Find $x,y,z$ satisfying $x(y+z-x)=68-2x^2$, $y(z+x-y)=102-2y^2$, $z(x+y-z)=119-2z^2$ Solve for $x,y,z$:
$$x(y+z-x)=68-2x^2$$
$$y(z+x-y)=102-2y^2$$
$$z(x+y-z)=119-2z^2$$
After some manipulation, I obtain
$$xy+xz=68-x^2$$
$$yz+xy=102-y^2$$
$$xz+yz=119-z^2$$
After combining equations, I get
$$y=\frac{-51-x^2+z^2}{x-z}$$
This seems too tedious.
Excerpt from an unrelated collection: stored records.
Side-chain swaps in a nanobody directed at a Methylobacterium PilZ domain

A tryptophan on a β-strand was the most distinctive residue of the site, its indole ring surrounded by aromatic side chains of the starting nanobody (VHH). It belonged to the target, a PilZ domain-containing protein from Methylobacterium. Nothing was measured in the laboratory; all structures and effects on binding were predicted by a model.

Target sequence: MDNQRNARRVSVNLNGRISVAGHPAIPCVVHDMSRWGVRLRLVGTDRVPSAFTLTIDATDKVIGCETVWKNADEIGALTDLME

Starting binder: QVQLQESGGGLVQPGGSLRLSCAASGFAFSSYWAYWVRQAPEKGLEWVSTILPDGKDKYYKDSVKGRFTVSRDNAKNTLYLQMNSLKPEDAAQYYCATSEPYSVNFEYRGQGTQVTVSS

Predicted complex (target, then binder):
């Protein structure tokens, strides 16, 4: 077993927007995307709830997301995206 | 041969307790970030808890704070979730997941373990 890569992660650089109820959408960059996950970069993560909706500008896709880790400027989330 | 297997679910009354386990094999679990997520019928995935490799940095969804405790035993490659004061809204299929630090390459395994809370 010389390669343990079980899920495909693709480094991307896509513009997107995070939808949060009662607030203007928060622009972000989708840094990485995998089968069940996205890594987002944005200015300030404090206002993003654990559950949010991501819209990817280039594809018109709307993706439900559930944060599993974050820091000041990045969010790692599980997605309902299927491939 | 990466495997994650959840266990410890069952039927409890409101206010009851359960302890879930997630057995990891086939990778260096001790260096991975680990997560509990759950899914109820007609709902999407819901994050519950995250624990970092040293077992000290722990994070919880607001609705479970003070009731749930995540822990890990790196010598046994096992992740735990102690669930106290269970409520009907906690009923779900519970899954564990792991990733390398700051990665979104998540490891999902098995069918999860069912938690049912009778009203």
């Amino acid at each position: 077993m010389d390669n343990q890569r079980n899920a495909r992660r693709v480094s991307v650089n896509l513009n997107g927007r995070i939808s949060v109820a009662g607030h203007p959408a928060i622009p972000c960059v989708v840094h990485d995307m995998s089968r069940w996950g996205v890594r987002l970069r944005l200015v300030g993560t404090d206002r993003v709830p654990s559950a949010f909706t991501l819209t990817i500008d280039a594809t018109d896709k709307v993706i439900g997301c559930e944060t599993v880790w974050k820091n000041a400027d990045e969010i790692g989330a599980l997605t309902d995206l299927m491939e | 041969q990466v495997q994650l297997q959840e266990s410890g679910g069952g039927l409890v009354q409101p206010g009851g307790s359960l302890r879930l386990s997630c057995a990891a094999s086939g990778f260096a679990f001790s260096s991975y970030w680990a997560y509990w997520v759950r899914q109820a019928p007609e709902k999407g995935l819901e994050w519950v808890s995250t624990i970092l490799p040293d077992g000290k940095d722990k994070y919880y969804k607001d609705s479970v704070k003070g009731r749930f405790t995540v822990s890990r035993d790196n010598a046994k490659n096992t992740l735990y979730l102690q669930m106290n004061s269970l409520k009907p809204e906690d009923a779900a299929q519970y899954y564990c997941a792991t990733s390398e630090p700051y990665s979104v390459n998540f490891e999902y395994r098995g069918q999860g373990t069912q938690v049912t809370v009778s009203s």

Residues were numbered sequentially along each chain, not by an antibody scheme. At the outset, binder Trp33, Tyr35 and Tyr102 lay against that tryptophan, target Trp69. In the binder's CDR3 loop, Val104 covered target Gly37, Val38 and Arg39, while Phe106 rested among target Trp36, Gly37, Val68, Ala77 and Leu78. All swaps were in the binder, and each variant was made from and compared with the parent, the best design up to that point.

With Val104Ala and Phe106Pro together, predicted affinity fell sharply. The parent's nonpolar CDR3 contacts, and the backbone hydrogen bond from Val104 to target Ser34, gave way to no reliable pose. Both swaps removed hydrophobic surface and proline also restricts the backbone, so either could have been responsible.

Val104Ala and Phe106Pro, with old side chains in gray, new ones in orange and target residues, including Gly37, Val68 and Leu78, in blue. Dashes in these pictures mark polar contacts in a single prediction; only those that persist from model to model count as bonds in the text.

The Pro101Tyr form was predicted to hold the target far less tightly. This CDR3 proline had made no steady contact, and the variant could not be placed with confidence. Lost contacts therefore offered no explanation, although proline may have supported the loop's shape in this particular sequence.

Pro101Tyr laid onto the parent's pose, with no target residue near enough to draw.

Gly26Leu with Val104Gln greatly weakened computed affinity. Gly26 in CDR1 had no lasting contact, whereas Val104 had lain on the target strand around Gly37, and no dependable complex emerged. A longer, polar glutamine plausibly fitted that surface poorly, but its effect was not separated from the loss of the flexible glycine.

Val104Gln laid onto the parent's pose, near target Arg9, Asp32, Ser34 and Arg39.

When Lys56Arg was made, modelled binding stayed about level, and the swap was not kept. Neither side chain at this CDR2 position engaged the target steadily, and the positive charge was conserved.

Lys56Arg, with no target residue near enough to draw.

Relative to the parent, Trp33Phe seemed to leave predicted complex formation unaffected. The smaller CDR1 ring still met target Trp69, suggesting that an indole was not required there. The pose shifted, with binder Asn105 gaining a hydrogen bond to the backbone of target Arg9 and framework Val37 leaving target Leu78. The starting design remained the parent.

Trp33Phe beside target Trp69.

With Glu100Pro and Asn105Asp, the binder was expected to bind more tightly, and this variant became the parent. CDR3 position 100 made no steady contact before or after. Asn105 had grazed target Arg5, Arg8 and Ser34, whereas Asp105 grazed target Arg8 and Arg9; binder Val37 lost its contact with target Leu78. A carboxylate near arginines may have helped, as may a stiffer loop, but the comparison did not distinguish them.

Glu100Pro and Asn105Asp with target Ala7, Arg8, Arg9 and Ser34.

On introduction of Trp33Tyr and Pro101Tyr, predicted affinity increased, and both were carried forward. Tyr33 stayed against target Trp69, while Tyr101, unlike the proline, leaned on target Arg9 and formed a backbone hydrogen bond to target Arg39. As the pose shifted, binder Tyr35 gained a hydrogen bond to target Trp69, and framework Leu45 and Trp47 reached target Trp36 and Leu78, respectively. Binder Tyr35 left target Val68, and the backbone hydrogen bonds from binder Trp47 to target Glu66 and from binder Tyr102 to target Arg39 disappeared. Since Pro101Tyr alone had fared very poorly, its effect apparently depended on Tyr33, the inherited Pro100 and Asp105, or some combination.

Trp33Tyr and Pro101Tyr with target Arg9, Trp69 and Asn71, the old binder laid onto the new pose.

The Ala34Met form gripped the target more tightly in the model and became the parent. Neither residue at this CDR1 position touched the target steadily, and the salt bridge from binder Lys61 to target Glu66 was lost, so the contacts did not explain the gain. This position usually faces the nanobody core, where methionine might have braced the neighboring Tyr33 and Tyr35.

Is there a simpler way?
 A: If you add
$$xy+xz=68-x^2$$
$$yz+xy=102-y^2$$
$$xz+yz=119-z^2$$
you get $(x+y+z)^2=17^2$, and so $x+y+z=\pm 17$. If you substitute $x+y=\pm 17-z$ in the third of your equation, you get $\pm 17 z=119$, and so $z=7$ or $z=-7$; now it is easy to get the two solution $x=4$, $y=6$, $z=7$ and $x=-4$, $y=-6$, $z=-7$.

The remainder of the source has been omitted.